Conospermum spectabile is a species of flowering plant in the family Proteaceae and is endemic to the south-west of Western Australia. It is an erect, compact shrub with S-shaped leaves that are circular in cross section, and panicles of woolly white and blue, tube-shaped flowers.

==Description==
Conspermum spectabile is an erect, compact shrub that typically grows to a height of up to 80 cm. Its leaves are S-shaped, circular in cross-section, 15–22 mm long and 0.2–0.4 mm wide with scattered hairs. The flowers are arranged in panicles on the ends of branches, with D-shaped bracteoles 4.5–7 mm long, 3–4 mm wide and glabrous. The flowers are white and blue, forming a tube 7–10 mm long, covered with woolly hairs. The upper lip is broadly egg-shaped, 1.0–1.5 mm long and 2.5–3.0 mm wide, the upper lobe 1.5–2.0 mm long and 0.25–0.5 mm wide. The lower lip is joined for 0.7–1 mm long, with lobes 0.25–0.50 mm long and 1–2 mm wide. Flowering occurs from October to November.

==Taxonomy==
Conospermum spectabile was first formally described in 1995 in the Flora of Australia from specimens collected by Charles Gardner in the Stirling Range in 1934. The specific epithet (spectabile) means 'remarkable' or 'spectacular'.

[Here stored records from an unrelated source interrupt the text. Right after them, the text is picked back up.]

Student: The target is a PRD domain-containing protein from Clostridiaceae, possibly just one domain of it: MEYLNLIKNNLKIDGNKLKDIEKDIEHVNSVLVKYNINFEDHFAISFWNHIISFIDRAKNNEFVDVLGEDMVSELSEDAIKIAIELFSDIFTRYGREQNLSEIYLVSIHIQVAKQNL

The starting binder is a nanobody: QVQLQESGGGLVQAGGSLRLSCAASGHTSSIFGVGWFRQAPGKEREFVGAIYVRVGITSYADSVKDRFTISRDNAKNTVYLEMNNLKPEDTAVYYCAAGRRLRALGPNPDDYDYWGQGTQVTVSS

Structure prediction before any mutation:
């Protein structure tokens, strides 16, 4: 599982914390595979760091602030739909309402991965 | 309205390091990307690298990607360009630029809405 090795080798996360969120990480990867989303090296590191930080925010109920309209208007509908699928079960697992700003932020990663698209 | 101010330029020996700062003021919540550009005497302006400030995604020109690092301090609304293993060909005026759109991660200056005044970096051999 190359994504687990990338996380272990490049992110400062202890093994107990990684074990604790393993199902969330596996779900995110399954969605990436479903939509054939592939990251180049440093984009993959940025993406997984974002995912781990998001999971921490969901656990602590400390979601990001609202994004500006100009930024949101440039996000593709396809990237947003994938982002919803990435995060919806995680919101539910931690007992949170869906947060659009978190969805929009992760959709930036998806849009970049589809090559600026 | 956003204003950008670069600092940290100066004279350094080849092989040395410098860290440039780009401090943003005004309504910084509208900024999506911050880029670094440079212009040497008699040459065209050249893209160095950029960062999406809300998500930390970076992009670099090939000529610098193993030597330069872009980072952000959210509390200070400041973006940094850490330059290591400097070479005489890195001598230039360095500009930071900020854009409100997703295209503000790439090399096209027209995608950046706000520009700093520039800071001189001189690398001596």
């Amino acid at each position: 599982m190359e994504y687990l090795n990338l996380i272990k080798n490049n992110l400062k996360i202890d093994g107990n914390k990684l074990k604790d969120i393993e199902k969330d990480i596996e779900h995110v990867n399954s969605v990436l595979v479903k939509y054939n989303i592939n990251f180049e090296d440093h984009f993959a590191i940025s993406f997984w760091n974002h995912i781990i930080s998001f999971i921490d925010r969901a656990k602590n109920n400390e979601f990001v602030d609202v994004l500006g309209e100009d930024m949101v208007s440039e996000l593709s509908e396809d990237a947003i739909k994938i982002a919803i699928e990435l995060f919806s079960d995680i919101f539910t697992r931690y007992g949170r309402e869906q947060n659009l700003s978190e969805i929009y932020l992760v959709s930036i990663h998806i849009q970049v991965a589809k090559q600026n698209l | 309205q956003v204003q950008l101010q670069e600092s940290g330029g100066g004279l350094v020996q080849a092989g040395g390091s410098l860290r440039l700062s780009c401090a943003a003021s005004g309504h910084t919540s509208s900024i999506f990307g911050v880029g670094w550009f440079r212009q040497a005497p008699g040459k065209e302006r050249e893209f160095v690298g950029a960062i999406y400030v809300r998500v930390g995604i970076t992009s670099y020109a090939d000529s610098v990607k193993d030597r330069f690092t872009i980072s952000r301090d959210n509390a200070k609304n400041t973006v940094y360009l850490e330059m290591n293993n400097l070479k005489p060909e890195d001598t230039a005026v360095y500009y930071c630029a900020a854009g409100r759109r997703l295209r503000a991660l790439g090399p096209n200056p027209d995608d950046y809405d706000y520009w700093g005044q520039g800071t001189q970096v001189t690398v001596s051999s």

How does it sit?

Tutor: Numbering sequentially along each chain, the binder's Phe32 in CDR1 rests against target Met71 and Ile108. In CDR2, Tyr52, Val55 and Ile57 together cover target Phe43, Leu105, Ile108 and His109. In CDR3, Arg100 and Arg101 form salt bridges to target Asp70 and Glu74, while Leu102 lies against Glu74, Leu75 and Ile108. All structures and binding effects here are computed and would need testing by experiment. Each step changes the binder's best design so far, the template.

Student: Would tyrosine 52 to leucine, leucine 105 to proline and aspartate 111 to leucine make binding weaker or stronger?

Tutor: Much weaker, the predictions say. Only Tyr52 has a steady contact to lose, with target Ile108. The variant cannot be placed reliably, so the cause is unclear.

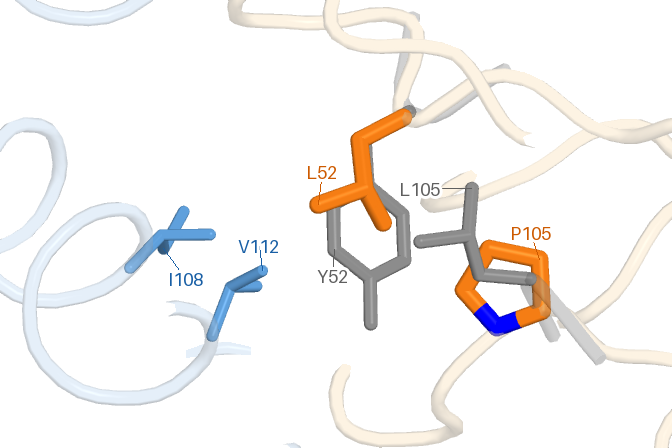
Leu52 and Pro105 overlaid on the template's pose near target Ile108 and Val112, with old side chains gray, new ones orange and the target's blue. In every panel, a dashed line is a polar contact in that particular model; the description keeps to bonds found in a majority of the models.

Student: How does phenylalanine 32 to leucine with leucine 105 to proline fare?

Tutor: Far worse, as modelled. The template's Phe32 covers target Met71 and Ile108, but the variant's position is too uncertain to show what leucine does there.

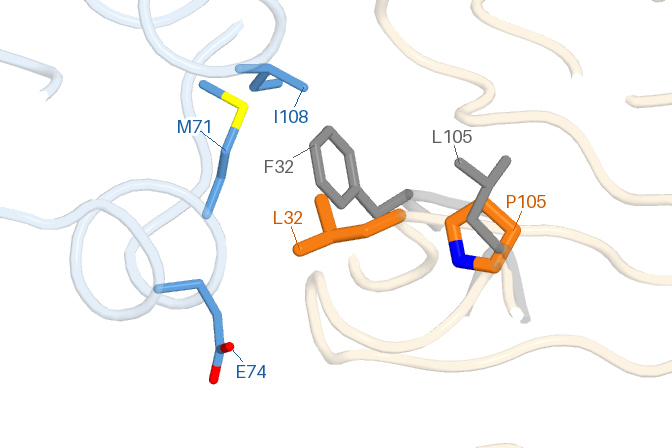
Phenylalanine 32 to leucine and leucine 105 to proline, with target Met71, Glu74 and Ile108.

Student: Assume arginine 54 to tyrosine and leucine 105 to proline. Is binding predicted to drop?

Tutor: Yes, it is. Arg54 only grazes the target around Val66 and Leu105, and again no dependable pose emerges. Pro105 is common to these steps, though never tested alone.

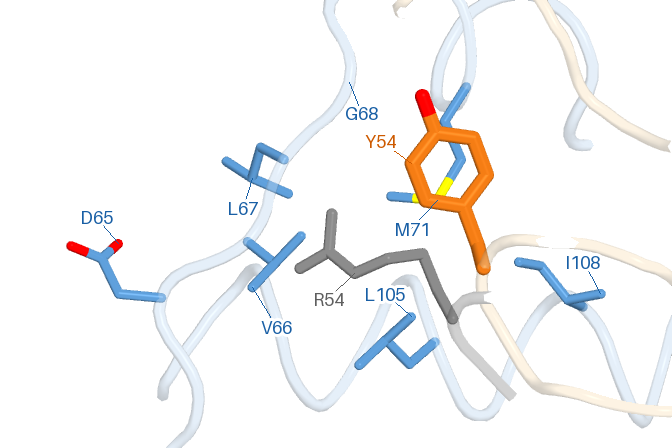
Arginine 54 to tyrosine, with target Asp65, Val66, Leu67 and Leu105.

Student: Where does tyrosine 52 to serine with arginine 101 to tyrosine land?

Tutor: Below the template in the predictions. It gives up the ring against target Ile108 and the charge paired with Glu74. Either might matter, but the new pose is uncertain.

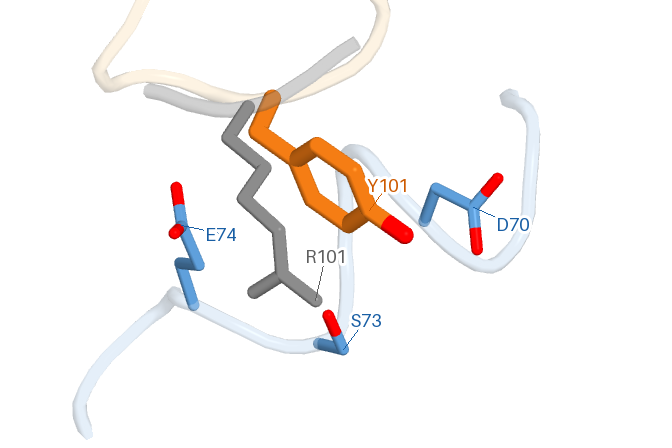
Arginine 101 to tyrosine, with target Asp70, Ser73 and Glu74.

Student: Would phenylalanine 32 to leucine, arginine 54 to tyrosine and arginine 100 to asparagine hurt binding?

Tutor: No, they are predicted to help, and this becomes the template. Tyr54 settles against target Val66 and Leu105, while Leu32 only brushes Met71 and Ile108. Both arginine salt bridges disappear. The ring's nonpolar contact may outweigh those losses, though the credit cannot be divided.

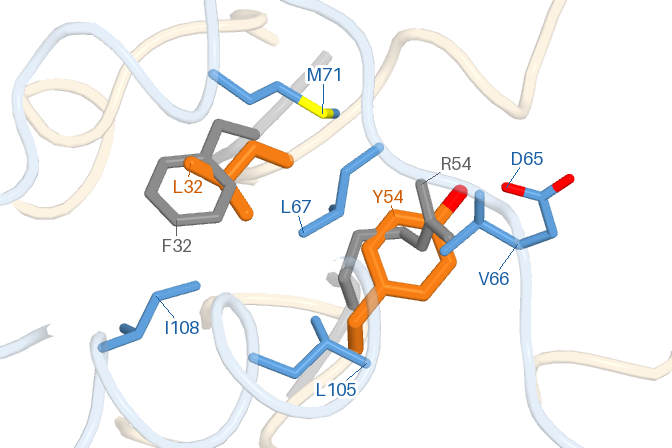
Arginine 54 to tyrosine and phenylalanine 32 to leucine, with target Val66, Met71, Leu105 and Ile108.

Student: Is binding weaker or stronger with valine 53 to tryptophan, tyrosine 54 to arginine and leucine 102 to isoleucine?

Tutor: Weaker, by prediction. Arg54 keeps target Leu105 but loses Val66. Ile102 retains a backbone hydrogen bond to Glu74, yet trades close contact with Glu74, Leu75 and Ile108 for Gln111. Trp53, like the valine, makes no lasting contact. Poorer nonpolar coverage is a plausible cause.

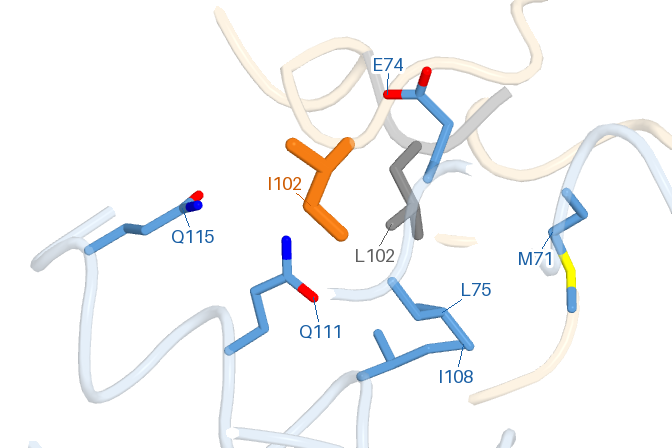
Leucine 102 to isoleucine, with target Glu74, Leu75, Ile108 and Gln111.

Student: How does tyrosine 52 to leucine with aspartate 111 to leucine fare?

==Distribution and habitat==
This species of Conospermum is restricted to the Stirling Range in the Avon Wheatbelt and Esperance Plains bioregions of south-western Western Australia, where it grows in sandy soils.

==Conservation status==
Conospermum spectabile is listed as "Priority Two" by the Government of Western Australia Department of Biodiversity, Conservation and Attractions, meaning that it is poorly known and from one or a few locations.